January 16, 2026
Why AI Productivity Gains Aren’t Turning Into Better Work
Thanks to AI, many employees finish tasks faster, draft content more quickly, and get answers in seconds instead of minutes. Yet new research from Workday suggests that this speed is not leading to better work in most organisations. Instead, much of the time, AI saves is being lost elsewhere.
Workday’s global study, Beyond Productivity: Measuring the Real Value of AI, shows that 85% of employees save between one and seven hours a week by using AI tools. On the surface, that sounds like progress, however, almost 40% of that time goes straight back into fixing problems. Employees spend hours correcting errors, rewriting unclear content, and checking AI outputs before they can be used. Only 14% say AI consistently helps them deliver better results.
New Technology, Old Strategy
What’s happening is less about the technology and more about how work is set up. AI increases speed, but jobs, workflows, and expectations have barely changed. Employees are still working in roles designed long before AI became part of daily work. As a result, faster work gets pushed through old processes, and someone still has to slow things down at the end to make sure it’s right.
That “someone” is usually the people using AI the most. Employees who rely on AI every day tend to be optimistic about its potential, but they also feel the strain most clearly. More than 90% believe it will help them succeed at work. At the same time, they carry extra responsibility.
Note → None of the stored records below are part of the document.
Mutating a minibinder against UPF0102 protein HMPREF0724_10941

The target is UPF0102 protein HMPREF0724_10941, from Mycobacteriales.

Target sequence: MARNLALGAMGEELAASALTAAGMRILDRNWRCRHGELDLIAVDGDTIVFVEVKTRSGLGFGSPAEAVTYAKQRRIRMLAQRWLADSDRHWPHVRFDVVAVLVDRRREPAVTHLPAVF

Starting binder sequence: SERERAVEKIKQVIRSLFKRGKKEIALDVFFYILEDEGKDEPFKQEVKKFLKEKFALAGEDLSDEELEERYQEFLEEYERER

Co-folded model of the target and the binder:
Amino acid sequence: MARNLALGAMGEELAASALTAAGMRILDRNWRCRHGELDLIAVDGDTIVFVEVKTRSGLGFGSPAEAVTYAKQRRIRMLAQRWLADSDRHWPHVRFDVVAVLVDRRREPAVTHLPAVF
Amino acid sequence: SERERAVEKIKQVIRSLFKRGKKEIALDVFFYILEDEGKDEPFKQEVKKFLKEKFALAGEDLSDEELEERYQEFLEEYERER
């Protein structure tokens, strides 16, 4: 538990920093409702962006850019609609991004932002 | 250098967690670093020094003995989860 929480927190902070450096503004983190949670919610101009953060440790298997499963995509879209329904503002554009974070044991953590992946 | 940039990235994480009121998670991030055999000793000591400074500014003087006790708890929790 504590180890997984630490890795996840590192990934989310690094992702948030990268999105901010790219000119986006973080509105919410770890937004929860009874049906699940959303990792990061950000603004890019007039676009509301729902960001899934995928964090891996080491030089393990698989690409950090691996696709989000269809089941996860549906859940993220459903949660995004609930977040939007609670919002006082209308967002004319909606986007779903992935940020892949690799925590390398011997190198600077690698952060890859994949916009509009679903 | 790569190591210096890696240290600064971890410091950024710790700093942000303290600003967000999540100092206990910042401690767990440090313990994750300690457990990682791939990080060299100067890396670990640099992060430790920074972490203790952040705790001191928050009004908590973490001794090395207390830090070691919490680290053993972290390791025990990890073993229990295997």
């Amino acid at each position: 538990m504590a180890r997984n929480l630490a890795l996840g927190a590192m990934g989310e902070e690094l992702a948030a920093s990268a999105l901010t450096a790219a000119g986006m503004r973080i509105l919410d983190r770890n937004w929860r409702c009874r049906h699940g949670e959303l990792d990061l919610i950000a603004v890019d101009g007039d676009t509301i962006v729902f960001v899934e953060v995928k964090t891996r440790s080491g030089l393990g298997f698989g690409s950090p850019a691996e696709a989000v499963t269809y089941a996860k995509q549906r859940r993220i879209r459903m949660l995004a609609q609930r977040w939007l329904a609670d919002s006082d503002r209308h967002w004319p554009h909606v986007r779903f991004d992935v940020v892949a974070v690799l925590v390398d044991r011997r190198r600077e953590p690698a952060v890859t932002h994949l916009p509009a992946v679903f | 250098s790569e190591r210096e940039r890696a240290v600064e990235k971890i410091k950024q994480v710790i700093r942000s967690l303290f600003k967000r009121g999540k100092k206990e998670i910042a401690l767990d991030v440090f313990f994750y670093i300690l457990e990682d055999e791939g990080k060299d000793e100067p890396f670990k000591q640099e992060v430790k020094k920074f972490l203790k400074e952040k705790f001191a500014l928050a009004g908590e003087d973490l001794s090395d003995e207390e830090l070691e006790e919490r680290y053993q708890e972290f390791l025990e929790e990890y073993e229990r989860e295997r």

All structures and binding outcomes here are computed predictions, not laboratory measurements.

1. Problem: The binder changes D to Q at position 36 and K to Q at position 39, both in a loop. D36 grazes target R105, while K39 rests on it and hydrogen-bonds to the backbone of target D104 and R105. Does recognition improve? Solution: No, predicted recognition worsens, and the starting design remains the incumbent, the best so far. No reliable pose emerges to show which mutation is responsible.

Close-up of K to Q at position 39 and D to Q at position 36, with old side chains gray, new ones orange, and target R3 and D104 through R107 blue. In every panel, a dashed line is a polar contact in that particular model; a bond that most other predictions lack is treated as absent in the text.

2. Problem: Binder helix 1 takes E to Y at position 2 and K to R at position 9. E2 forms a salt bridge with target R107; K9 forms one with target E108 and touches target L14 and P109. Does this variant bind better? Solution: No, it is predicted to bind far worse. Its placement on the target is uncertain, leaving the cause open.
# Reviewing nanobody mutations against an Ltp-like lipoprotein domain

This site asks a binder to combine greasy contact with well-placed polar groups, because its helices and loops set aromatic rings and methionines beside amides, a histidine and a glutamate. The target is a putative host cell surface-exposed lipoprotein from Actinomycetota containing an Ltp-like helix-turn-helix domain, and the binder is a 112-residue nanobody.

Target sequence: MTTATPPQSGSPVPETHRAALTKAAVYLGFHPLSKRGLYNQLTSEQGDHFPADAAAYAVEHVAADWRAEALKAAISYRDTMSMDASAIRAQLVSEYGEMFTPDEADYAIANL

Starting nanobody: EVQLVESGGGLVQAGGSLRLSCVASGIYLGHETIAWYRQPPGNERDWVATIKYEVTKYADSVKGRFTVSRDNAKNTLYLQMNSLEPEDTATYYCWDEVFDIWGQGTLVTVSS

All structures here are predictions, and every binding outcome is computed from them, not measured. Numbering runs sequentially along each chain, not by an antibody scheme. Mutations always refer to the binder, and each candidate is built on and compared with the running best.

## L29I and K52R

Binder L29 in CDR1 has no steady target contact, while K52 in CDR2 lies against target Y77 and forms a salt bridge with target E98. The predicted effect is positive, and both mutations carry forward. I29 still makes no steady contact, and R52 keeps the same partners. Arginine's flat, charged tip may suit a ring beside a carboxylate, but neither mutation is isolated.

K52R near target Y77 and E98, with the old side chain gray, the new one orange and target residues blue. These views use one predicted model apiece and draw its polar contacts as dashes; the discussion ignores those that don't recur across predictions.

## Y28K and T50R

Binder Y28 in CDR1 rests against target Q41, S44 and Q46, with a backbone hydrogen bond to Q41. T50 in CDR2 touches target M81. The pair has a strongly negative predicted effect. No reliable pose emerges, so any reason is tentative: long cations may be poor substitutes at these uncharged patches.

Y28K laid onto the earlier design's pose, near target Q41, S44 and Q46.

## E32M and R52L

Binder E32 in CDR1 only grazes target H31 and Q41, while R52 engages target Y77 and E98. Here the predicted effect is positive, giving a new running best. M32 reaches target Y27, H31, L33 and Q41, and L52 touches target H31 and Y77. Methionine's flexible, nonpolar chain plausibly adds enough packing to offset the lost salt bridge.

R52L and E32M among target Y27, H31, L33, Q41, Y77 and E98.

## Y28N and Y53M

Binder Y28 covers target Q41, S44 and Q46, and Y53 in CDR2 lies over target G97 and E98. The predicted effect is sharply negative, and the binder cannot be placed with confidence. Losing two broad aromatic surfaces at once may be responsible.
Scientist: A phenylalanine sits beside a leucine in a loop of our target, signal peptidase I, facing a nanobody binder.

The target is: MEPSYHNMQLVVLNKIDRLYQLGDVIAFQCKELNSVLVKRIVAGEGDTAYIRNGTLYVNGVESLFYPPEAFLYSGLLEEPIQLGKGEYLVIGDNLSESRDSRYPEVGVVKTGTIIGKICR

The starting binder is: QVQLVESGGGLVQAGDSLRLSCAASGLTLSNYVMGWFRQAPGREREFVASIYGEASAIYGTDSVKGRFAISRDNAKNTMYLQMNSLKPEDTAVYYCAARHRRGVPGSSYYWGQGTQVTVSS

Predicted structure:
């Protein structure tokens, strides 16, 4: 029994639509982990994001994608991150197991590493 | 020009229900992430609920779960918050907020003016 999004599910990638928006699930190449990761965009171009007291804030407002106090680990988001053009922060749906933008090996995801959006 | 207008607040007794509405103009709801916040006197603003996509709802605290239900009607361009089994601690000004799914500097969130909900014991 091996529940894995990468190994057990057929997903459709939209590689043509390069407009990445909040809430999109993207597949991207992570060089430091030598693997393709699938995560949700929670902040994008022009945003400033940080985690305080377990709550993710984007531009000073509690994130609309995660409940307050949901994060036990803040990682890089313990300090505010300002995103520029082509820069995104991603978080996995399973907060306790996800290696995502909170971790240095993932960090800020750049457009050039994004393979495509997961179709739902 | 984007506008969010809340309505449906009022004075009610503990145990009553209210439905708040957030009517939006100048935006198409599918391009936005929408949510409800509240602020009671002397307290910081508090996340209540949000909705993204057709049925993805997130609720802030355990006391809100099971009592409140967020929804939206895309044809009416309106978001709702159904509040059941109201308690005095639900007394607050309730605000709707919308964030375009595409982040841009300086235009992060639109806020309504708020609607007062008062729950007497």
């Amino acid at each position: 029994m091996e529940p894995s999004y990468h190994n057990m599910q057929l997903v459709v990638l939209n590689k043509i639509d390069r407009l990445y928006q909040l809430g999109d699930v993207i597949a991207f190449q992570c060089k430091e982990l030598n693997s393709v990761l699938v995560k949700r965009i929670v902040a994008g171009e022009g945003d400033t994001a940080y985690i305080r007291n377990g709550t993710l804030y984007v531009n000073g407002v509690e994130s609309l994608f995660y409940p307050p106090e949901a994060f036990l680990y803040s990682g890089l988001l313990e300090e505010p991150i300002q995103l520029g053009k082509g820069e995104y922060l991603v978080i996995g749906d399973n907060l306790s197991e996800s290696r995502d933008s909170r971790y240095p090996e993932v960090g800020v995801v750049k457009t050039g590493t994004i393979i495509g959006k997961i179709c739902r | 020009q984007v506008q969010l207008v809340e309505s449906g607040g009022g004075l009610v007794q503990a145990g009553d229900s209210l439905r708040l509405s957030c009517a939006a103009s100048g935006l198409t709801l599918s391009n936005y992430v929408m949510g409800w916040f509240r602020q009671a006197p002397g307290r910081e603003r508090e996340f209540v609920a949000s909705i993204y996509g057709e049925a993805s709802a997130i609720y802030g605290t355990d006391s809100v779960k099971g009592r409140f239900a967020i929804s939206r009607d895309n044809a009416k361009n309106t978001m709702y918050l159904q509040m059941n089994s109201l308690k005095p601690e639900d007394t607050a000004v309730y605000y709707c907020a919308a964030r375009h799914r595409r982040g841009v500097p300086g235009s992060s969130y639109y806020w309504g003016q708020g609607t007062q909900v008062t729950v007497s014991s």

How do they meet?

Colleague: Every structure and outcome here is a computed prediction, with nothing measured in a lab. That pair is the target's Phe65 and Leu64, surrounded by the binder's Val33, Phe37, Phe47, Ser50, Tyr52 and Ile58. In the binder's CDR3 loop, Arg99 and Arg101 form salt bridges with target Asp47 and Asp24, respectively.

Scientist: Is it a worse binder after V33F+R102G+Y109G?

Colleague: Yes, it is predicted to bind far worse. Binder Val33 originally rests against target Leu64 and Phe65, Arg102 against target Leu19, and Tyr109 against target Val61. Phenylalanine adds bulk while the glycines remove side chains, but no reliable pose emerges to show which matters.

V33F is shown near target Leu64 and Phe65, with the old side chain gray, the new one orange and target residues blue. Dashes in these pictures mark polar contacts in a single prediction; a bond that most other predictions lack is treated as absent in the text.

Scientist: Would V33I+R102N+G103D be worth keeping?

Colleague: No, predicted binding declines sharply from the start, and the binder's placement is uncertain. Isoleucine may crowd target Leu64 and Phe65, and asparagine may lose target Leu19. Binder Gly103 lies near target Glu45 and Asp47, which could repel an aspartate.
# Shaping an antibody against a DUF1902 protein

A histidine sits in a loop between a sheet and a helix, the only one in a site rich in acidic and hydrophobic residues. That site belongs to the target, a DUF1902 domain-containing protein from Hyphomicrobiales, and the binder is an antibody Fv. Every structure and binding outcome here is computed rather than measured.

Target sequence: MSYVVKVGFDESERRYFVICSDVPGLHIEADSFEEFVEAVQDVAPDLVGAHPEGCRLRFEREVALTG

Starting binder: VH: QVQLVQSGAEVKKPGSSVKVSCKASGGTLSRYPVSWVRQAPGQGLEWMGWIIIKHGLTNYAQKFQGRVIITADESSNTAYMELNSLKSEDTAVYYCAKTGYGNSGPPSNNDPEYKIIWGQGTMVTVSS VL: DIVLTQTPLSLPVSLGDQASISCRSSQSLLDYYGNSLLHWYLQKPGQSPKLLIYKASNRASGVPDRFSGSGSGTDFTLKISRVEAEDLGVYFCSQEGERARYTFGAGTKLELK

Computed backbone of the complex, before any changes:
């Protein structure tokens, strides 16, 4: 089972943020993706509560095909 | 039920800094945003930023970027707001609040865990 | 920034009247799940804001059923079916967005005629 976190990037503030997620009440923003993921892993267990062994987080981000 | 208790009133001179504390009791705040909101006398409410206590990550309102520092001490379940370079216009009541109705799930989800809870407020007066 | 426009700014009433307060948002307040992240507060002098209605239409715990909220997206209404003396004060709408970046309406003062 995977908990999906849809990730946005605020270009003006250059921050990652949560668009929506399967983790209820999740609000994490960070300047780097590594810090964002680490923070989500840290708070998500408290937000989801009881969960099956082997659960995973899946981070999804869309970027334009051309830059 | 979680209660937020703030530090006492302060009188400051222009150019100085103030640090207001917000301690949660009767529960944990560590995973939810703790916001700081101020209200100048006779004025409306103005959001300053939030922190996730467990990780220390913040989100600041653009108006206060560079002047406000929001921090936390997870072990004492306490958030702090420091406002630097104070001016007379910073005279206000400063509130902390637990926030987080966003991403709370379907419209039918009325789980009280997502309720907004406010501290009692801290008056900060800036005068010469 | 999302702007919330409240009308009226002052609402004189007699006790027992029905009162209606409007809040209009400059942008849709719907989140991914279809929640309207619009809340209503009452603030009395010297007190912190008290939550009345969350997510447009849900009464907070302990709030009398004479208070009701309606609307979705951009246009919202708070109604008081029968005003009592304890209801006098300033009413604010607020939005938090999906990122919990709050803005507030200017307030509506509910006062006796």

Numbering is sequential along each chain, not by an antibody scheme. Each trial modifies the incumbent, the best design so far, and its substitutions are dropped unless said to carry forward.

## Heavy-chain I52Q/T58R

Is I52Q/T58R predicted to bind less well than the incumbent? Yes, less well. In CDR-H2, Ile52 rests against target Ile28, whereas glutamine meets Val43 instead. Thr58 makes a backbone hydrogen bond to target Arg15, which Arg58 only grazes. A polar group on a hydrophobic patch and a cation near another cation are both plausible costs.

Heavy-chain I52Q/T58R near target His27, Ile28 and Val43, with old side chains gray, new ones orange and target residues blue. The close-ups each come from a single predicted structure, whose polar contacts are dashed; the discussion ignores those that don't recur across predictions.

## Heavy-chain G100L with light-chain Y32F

Around 70% say they review AI-generated work as carefully as human work, sometimes more so. AI may speed things up, but it does not remove accountability.
Younger employees are carrying much of this load. Workers aged 25 to 34 make up almost half of those dealing with the highest levels of AI-related rework. They are expected to be fast and fluent with new tools, yet they often spend significant time checking outputs and fixing issues without clear standards or support.
Training Comes Last
While leaders say AI skills matter, many employees never receive guidance on how AI should be used in their role. Instead, they learn by fixing mistakes, often under pressure to move faster.
Without training to standardise how work is done, roles never get redesigned, and most organisations add AI on top of existing jobs. Speed increases, but expectations do not change, leaving employees to absorb the extra complexity.
What companies do with the time AI saves turns out to be just as important as the technology itself. In many organisations, those gains are absorbed elsewhere, either reinvested in more tools or used to push through higher workloads. Little of that time is set aside for learning, reflection, or improving how work is done.
Employees who report positive outcomes from AI are far more likely to use saved time for deeper analysis, better decisions, and more considered work. In most cases, they have also received training that helps them understand when to rely on AI and when to step in with human judgment.